Extracted data entries:

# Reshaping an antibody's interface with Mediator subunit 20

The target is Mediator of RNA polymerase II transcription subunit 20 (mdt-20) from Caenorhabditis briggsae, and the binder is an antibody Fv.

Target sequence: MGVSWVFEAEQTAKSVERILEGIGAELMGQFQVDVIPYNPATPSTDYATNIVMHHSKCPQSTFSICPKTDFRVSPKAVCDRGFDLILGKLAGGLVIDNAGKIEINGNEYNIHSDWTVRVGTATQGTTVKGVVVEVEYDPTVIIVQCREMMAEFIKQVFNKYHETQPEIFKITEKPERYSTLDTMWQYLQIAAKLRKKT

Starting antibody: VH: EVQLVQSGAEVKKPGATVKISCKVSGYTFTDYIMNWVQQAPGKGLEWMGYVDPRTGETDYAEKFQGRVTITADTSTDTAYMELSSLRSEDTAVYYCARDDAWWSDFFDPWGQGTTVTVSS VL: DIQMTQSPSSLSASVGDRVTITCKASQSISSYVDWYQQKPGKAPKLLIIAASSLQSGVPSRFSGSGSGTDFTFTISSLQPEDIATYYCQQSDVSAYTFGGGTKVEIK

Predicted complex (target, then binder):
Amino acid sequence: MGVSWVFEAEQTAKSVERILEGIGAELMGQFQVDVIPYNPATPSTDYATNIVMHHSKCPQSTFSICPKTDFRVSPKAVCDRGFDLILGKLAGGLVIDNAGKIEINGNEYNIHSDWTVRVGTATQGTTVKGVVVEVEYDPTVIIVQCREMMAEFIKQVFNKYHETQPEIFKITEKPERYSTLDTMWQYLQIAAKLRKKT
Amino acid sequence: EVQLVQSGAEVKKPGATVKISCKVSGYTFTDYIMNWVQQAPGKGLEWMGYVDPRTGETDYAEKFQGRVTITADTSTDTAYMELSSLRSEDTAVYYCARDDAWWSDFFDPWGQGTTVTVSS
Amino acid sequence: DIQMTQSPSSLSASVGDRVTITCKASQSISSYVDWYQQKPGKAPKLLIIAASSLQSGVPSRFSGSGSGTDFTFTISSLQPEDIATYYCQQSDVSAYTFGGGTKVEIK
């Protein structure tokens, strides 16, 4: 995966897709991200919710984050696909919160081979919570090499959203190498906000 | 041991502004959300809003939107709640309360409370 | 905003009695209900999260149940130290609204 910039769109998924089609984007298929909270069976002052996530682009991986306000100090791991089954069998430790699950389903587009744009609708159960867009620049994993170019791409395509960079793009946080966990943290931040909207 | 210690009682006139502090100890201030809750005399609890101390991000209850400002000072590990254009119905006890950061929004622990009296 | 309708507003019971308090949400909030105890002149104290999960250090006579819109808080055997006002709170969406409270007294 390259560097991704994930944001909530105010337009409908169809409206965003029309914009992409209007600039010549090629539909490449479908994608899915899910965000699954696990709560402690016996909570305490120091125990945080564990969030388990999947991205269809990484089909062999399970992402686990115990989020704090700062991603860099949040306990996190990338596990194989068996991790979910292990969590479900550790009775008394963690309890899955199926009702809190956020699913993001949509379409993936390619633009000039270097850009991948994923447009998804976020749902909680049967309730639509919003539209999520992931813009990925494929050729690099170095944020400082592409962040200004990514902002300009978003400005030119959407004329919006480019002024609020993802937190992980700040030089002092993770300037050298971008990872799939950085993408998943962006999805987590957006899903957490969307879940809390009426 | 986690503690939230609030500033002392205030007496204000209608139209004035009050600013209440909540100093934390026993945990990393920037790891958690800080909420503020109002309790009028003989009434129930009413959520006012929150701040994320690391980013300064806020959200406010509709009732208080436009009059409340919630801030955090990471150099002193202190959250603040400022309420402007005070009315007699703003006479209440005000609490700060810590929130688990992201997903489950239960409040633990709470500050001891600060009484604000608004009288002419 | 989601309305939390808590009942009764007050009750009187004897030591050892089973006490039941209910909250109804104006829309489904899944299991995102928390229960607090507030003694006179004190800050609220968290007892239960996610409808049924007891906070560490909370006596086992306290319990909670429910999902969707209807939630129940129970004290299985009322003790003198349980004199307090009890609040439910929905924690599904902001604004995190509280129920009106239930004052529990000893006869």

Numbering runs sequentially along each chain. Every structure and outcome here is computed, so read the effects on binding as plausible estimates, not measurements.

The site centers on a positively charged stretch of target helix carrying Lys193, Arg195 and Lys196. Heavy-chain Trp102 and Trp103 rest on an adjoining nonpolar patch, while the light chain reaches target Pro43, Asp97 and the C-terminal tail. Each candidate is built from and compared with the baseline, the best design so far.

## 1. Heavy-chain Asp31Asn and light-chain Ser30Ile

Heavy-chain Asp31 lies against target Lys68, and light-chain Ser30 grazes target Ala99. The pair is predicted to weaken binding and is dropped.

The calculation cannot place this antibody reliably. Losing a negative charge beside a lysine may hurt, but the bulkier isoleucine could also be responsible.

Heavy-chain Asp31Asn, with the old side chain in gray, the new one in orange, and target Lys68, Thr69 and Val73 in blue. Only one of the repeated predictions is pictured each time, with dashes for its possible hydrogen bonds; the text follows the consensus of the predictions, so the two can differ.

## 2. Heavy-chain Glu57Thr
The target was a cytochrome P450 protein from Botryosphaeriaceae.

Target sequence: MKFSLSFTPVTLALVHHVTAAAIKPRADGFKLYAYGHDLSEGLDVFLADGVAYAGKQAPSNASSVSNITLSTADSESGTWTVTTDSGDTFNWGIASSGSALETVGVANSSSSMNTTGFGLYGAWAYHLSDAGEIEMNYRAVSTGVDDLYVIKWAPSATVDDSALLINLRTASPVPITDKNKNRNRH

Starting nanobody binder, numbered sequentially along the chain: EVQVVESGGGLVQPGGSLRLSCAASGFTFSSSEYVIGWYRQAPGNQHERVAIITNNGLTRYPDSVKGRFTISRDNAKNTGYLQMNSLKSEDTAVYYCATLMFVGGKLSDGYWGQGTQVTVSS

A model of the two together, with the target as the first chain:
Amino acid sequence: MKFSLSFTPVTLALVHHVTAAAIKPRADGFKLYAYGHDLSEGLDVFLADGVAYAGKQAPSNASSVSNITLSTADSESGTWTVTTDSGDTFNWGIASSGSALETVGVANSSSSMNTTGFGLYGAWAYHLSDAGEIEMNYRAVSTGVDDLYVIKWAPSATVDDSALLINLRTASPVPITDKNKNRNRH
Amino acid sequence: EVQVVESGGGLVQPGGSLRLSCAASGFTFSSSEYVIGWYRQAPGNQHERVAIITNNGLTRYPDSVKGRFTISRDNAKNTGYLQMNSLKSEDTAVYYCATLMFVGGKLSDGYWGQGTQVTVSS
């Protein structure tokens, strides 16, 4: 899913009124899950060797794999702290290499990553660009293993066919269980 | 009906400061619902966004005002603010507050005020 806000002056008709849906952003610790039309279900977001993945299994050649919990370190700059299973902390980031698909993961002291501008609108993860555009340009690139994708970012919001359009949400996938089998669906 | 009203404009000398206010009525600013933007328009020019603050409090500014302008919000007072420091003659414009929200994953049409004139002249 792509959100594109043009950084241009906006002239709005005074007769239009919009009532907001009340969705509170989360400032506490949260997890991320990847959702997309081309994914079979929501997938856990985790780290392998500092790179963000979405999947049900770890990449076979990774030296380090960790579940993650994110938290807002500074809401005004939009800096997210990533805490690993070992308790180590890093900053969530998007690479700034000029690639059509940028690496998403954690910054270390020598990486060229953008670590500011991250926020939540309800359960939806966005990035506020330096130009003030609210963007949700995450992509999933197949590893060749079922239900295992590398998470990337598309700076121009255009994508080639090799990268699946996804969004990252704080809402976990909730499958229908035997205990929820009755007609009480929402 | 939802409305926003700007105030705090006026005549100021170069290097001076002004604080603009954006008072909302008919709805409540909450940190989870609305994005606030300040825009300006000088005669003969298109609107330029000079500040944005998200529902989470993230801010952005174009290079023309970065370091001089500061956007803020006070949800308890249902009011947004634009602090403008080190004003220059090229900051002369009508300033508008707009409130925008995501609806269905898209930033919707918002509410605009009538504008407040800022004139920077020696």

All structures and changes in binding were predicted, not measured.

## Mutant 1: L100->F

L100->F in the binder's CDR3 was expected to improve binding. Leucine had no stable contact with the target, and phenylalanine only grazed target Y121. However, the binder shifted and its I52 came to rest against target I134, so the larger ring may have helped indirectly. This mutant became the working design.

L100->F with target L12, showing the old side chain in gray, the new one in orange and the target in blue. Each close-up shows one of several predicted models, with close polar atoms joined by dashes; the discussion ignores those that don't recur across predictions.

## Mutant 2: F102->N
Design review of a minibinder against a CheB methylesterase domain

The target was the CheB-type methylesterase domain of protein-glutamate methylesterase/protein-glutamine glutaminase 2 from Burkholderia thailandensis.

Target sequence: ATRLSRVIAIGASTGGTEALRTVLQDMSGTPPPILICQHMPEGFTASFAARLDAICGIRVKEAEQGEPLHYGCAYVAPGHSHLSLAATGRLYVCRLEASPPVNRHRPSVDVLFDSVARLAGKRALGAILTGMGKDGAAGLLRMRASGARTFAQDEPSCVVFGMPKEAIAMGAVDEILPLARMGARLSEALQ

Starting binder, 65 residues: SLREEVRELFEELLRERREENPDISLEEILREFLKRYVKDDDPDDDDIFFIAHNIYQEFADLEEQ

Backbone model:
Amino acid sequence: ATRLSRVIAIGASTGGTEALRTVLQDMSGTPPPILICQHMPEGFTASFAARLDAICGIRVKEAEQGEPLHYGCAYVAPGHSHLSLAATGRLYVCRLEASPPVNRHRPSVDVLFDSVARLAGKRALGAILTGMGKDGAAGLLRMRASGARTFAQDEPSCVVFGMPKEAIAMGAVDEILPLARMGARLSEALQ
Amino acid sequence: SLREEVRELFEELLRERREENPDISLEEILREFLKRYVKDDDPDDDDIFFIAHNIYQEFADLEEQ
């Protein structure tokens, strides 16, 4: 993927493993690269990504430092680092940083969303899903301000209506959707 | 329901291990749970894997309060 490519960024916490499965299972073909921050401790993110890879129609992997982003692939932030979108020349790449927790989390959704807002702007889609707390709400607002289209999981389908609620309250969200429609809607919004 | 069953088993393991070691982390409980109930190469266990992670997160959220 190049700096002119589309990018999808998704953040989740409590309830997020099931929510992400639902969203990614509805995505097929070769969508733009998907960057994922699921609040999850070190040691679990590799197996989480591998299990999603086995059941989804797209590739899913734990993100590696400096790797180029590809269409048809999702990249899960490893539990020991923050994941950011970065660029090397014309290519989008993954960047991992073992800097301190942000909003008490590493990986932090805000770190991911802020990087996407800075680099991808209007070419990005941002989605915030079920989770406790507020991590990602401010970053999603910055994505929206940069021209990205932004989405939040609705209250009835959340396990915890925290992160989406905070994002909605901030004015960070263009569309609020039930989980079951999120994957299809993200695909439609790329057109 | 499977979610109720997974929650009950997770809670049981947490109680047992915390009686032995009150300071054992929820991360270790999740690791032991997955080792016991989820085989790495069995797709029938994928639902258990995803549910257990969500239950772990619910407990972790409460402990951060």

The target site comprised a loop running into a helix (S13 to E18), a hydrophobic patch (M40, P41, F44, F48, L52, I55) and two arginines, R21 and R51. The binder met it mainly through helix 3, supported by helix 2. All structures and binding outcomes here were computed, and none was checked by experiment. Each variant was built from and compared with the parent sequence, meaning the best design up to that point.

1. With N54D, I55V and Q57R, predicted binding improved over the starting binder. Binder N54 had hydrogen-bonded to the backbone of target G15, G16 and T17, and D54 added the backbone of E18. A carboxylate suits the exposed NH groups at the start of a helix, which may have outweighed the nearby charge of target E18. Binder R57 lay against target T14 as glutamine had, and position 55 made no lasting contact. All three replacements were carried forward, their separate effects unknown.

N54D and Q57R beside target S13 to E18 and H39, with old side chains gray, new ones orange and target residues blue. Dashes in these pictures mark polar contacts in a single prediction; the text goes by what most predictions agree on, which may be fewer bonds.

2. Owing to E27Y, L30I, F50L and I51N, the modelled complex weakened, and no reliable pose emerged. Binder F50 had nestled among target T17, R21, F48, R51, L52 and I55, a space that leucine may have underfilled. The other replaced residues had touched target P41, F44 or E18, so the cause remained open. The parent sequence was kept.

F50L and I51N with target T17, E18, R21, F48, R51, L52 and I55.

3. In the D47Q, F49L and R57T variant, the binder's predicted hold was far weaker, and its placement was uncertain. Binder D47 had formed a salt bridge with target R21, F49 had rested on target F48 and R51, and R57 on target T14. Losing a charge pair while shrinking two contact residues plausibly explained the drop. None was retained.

» **AIM OF THE EXERCISE**: Return the opening line of the data and every line after it through the line containing "Predicted complex (target, then", please, exactly as written and with nothing added.

» **WRITTEN RESPONSE**:
# Reshaping an antibody's interface with Mediator subunit 20

The target is Mediator of RNA polymerase II transcription subunit 20 (mdt-20) from Caenorhabditis briggsae, and the binder is an antibody Fv.

Target sequence: MGVSWVFEAEQTAKSVERILEGIGAELMGQFQVDVIPYNPATPSTDYATNIVMHHSKCPQSTFSICPKTDFRVSPKAVCDRGFDLILGKLAGGLVIDNAGKIEINGNEYNIHSDWTVRVGTATQGTTVKGVVVEVEYDPTVIIVQCREMMAEFIKQVFNKYHETQPEIFKITEKPERYSTLDTMWQYLQIAAKLRKKT

Starting antibody: VH: EVQLVQSGAEVKKPGATVKISCKVSGYTFTDYIMNWVQQAPGKGLEWMGYVDPRTGETDYAEKFQGRVTITADTSTDTAYMELSSLRSEDTAVYYCARDDAWWSDFFDPWGQGTTVTVSS VL: DIQMTQSPSSLSASVGDRVTITCKASQSISSYVDWYQQKPGKAPKLLIIAASSLQSGVPSRFSGSGSGTDFTFTISSLQPEDIATYYCQQSDVSAYTFGGGTKVEIK

Predicted complex (target, then binder):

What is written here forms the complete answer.